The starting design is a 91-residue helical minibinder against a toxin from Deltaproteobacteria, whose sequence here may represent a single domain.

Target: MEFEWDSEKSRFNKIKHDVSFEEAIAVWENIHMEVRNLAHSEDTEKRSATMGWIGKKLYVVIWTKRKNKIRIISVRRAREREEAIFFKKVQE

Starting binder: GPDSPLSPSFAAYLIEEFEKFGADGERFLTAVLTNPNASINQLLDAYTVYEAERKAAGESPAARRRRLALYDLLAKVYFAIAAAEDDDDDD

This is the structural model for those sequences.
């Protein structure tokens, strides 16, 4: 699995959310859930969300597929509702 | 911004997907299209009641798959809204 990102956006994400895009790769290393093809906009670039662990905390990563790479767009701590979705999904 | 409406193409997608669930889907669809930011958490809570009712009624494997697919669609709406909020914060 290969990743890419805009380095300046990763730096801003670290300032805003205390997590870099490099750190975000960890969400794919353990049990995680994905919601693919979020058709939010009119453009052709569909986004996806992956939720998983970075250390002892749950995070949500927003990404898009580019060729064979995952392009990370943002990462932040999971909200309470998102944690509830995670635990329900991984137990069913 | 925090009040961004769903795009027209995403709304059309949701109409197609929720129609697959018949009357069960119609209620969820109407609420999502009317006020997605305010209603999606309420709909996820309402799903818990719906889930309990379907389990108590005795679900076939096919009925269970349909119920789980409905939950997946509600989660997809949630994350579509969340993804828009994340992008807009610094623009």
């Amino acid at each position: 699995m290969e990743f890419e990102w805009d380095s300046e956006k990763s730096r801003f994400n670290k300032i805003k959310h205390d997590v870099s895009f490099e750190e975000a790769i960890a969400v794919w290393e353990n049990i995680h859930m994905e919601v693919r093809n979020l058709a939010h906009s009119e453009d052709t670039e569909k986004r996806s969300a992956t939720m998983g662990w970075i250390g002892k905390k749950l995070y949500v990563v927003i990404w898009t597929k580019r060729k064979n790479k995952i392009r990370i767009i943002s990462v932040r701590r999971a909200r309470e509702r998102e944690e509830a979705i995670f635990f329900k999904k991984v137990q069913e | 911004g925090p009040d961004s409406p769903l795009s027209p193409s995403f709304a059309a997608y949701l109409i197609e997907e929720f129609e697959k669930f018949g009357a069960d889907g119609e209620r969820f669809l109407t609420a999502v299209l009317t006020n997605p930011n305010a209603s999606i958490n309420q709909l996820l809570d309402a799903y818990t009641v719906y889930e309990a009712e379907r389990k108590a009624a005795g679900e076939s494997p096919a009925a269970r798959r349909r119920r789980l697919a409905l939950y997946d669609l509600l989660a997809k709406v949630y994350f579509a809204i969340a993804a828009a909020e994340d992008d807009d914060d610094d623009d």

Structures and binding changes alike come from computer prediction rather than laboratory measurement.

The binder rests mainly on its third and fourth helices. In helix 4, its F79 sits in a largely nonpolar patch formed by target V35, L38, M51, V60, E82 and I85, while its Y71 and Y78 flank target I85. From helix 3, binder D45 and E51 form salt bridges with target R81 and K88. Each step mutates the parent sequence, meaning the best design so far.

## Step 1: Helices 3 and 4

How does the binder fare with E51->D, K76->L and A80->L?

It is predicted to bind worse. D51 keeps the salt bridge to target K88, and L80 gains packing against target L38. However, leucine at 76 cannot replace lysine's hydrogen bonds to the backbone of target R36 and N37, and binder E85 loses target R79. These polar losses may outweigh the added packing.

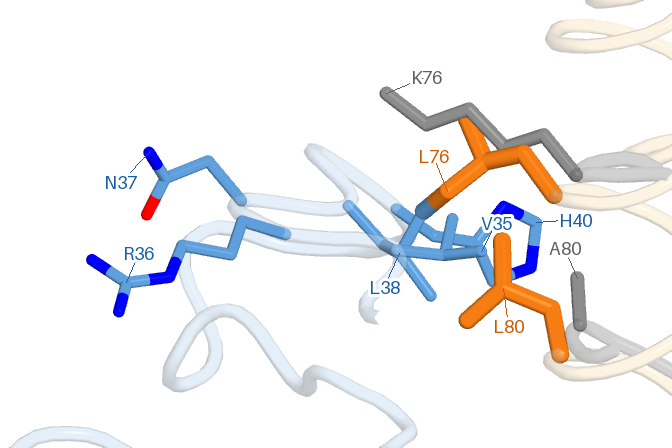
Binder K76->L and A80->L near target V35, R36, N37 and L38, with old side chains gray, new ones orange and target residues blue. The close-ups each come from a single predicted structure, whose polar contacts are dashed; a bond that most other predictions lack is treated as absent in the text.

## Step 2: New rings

_Exercise_
Out of the entries above, write out only the lines between the line holding "This is the" and the line holding "structure tokens, strides", inclusive, each exactly as given.

_Response to this exercise_
This is the structural model for those sequences.
């Protein structure tokens, strides 16, 4: 699995959310859930969300597929509702 | 911004997907299209009641798959809204 990102956006994400895009790769290393093809906009670039662990905390990563790479767009701590979705999904 | 409406193409997608669930889907669809930011958490809570009712009624494997697919669609709406909020914060 290969990743890419805009380095300046990763730096801003670290300032805003205390997590870099490099750190975000960890969400794919353990049990995680994905919601693919979020058709939010009119453009052709569909986004996806992956939720998983970075250390002892749950995070949500927003990404898009580019060729064979995952392009990370943002990462932040999971909200309470998102944690509830995670635990329900991984137990069913 | 925090009040961004769903795009027209995403709304059309949701109409197609929720129609697959018949009357069960119609209620969820109407609420999502009317006020997605305010209603999606309420709909996820309402799903818990719906889930309990379907389990108590005795679900076939096919009925269970349909119920789980409905939950997946509600989660997809949630994350579509969340993804828009994340992008807009610094623009």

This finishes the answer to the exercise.